13. Ceza Dairesi Esas No: 2019/7038 Karar No: 2019/18426 Karar Tarihi: 16.12.2019
Hırsızlık - konut dokunulmazlığını ihlal - Yargıtay 13. Ceza Dairesi 2019/7038 Esas 2019/18426 Karar Sayılı İlamı
Özet:
Mahkeme, bir kişinin konut dokunulmazlığını ihlal etmek ve hırsızlık suçlarından sanık olarak mahkum edildiğini belirtiyor. Ancak Anayasa Mahkemesi'nin bir kararına atıfta bulunarak, bu tür suçlarda öngörülen hak yoksunluklarının infaz aşamasında gözetilmesi gerektiğini vurguluyor. Hırsızlık suçunun faili olan sanık, çaldığı telefonu iyi niyetli bir üçüncü kişide bulunca, telefonun o kişi tarafından mağdura iadesi sağlandığı için etkin pişmanlık hükümlerinin uygulanması gerektiği belirtiliyor. Maddeler ayrıntılarıyla, TCK'nın 53., 116/1, 119/1-c, 62/1, 168/1 ve 165. maddeleri olarak belirtiliyor.

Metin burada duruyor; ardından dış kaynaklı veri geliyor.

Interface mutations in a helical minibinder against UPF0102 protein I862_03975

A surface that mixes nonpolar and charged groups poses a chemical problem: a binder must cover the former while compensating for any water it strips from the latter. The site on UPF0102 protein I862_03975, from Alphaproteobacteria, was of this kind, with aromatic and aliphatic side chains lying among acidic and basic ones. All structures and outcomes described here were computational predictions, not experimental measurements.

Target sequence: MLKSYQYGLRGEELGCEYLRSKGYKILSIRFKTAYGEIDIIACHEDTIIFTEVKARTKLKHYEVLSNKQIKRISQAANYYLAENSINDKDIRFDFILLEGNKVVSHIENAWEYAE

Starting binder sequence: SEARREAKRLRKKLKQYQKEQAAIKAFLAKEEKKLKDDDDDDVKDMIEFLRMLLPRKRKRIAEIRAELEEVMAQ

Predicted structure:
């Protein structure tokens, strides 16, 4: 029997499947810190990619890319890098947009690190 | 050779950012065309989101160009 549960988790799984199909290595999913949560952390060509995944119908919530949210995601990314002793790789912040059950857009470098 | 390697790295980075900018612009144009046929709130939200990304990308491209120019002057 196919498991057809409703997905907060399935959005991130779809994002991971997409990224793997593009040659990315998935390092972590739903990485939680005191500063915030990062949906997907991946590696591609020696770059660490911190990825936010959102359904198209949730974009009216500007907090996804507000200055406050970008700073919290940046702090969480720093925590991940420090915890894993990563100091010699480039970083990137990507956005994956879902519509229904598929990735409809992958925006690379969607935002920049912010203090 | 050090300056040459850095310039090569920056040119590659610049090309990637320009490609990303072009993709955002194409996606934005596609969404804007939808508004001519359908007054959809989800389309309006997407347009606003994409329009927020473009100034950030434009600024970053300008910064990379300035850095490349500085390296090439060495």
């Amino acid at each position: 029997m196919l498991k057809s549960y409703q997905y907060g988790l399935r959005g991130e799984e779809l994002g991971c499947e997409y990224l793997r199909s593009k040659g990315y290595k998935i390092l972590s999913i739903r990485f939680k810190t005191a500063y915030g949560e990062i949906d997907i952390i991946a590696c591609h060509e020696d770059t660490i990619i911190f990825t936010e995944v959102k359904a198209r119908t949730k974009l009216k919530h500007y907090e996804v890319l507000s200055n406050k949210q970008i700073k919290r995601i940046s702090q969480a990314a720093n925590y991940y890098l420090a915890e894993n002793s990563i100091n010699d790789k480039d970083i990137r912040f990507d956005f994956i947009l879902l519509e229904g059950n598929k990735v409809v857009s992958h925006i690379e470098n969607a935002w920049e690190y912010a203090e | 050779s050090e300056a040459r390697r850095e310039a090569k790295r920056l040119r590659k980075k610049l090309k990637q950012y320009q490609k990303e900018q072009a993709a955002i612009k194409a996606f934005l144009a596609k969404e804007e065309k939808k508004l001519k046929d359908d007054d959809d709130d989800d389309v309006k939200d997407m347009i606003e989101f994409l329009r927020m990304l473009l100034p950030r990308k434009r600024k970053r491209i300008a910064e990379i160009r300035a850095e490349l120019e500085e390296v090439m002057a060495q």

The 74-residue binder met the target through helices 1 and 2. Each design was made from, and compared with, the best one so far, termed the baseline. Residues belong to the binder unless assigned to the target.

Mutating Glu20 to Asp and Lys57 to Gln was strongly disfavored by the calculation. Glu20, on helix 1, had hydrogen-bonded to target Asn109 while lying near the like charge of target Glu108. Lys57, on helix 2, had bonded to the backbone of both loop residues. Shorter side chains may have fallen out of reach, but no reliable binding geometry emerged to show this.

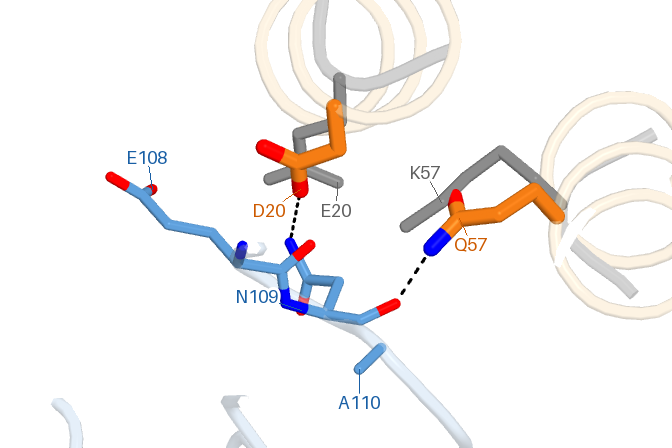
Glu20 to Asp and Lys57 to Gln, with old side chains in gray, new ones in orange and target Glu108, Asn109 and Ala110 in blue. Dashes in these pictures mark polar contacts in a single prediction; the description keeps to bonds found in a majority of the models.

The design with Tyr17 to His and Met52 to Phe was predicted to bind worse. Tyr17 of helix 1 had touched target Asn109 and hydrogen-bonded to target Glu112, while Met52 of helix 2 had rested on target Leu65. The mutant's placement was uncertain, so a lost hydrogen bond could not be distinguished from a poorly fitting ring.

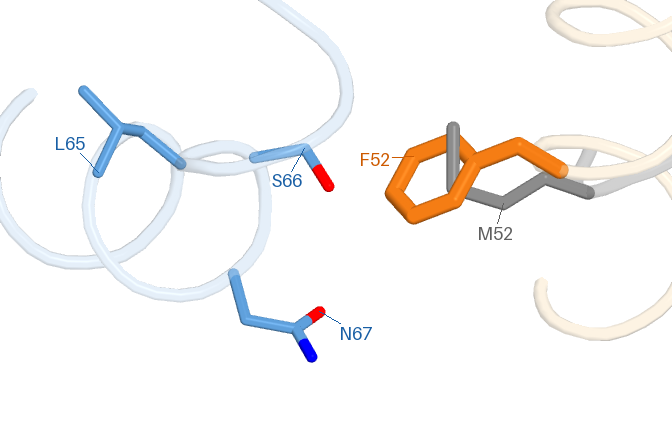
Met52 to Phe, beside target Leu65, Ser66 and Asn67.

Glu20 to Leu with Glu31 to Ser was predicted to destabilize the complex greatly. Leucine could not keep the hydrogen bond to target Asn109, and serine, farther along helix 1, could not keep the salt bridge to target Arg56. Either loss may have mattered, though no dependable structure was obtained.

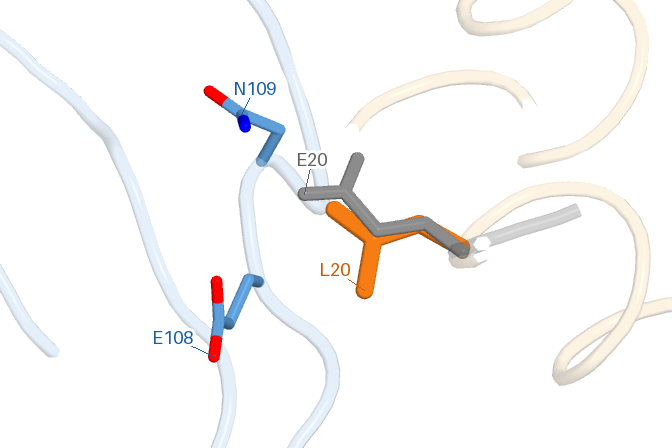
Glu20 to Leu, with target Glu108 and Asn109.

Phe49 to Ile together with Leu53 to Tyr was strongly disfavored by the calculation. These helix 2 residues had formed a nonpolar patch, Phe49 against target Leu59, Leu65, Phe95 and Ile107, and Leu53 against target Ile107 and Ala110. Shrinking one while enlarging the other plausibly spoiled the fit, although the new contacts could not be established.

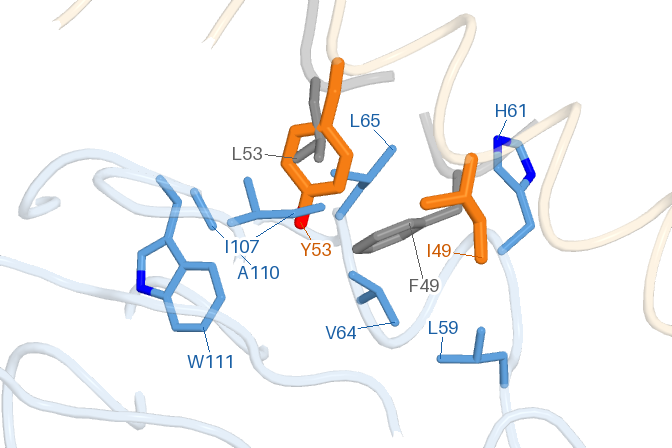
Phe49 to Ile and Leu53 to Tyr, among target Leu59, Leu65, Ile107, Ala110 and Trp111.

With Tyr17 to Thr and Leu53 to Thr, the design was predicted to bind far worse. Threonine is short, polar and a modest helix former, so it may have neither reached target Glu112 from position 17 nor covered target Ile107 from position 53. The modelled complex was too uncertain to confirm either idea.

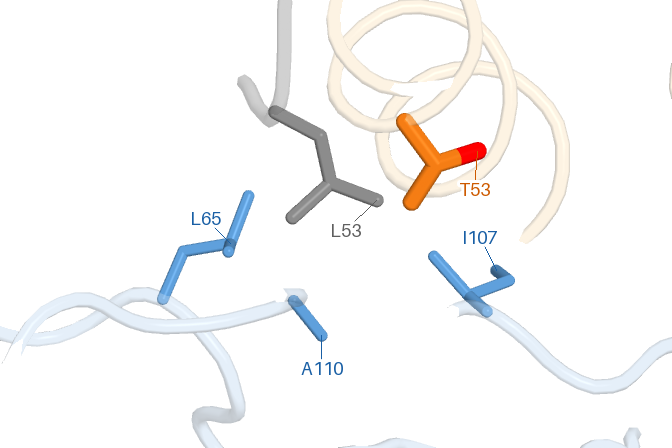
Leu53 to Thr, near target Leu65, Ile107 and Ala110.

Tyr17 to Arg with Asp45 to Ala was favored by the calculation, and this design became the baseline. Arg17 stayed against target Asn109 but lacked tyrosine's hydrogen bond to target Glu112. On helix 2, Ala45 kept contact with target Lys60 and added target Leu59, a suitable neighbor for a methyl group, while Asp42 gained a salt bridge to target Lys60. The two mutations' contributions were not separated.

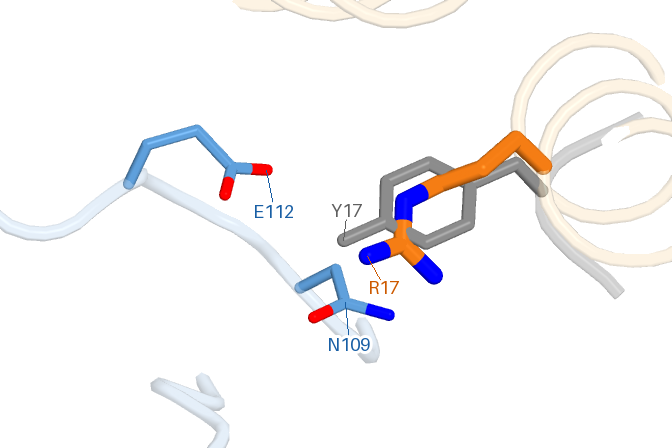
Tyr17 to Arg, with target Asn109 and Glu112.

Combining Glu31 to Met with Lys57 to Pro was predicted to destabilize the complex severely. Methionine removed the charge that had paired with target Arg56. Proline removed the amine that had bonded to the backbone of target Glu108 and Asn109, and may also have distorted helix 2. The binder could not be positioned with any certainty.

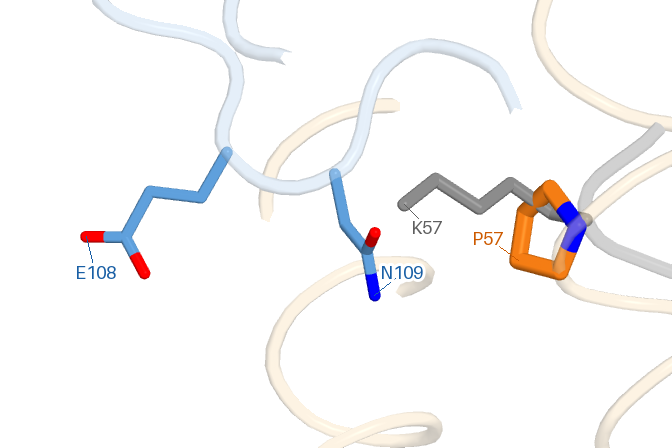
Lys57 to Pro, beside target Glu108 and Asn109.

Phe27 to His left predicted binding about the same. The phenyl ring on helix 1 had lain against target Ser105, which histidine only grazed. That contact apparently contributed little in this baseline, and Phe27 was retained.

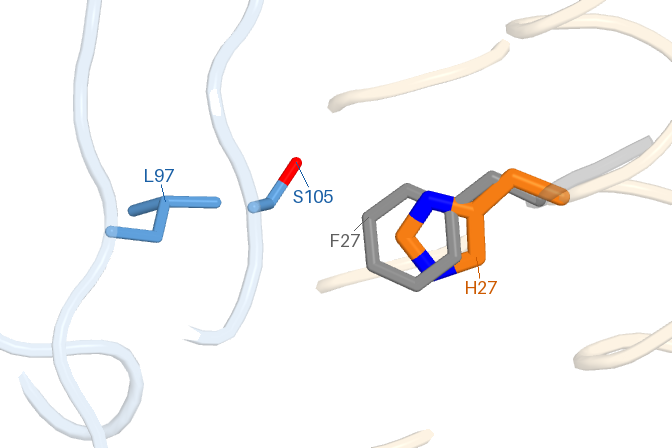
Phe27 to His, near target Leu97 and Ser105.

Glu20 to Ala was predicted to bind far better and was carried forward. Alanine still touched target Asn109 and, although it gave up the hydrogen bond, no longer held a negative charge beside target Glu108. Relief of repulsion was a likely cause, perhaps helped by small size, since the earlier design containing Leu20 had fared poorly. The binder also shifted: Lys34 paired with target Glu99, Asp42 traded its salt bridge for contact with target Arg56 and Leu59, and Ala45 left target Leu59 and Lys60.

Mahalli mahkemece verilen hükümler temyiz edilmekle dosya incelenerek, gereği düşünüldü: 5237 sayılı TCK"nın 53. maddesinin bazı bölümlerinin iptaline ilişkin Anayasa Mahkemesi"nin 24/11/2015 tarihinde yürürlüğe giren 08/10/2015 gün ve 2014/140 esas, 2015/85 sayılı kararı da nazara alınarak bu maddede öngörülen hak yoksunluklarının uygulanmasının infaz aşamasında gözetilmesi mümkün görülmüştür. Sanık hakkında konut dokunulmazlığını ihlal etme suçundan hüküm tesisinde, TCK"nın 116/1, 119/1-c ve 62/1. maddeleri gereğince sonuç cezanın 2 yıl 6 ay hapis cezası yerine 1 yıl 18 ay olarak belirlenmesi aleyhe temyiz olmadığından bozma sebebi yapılmamıştır. Sanığın çaldığı telefonu sattığı kişiyi göstererek suça konu telefonun iyi niyetli üçüncü kişide bulunarak müştekiye iadesinin sağlandığı anlaşılmakla dairemizce de benimsenen ve Y.C.G.K."nın 26.03.2013 günlü, 2012/6-1232 esas ve 2013/106 karar sayılı içtihadında belirtildiği üzere, çalınan malın 3. kişiye satılması halinde; 5237 sayılı TCK’nın 168. maddesinin uygulanabilmesi için hırsızlık suçunun failinin, sattığı yeri veya kişiyi söyleyerek çalınan malın, hırsızlık suçunun mağduruna iadesini sağlamasının tek başına yeterli olmadığı, failin bizzat pişmanlık göstererek, satın alan iyiniyetli ise; sattığı yeri veya kişiyi söyleyerek çalınan malın hırsızlık suçunun mağduruna iadesini sağlamasının yanında aynen geri verme veya tazmin suretiyle satın alanın zararını da gidermesi, kötü niyetliyse; satın alandan elde ettiği para veya sağladığı menfaati, kazanç müsaderesine konu edilmek üzere soruşturma makamlarına teslim etmesi gerekir. Somut olayda, satın alan hakkında TCK"nın 165. maddesinden işlem dahi yapılmadığına göre, iyiniyetli olarak kabul edilmesi gereken satın alana ödediği paranın da iade edilirse sanığın telefonu sattığı kişiyi söyleyerek iade sağlandığında etkin pişmanlık hükümleri uygulanabileceği için TCK"nın 168/1. maddesinin uygulanma koşulları bulunmadığı hâlde sanık hakkında etkin pişmanlık hükümlerinin uygulanması aleyhe temyiz olmadığından bozma nedeni yapılmamıştır. Dosya ve duruşma tutanakları içeriğine, toplanıp karar yerinde incelenerek tartışılan hukuken geçerli ve elverişli kanıtlara, gerekçeye ve hakimin takdirine göre; sanığın temyiz itirazı yerinde görülmemiş olduğundan reddiyle usul ve kanuna uygun bulunan hükümlerin tebliğnameye uygun olarak ONANMASINA, 16/12/2019 gününde oy birliğiyle karar verildi.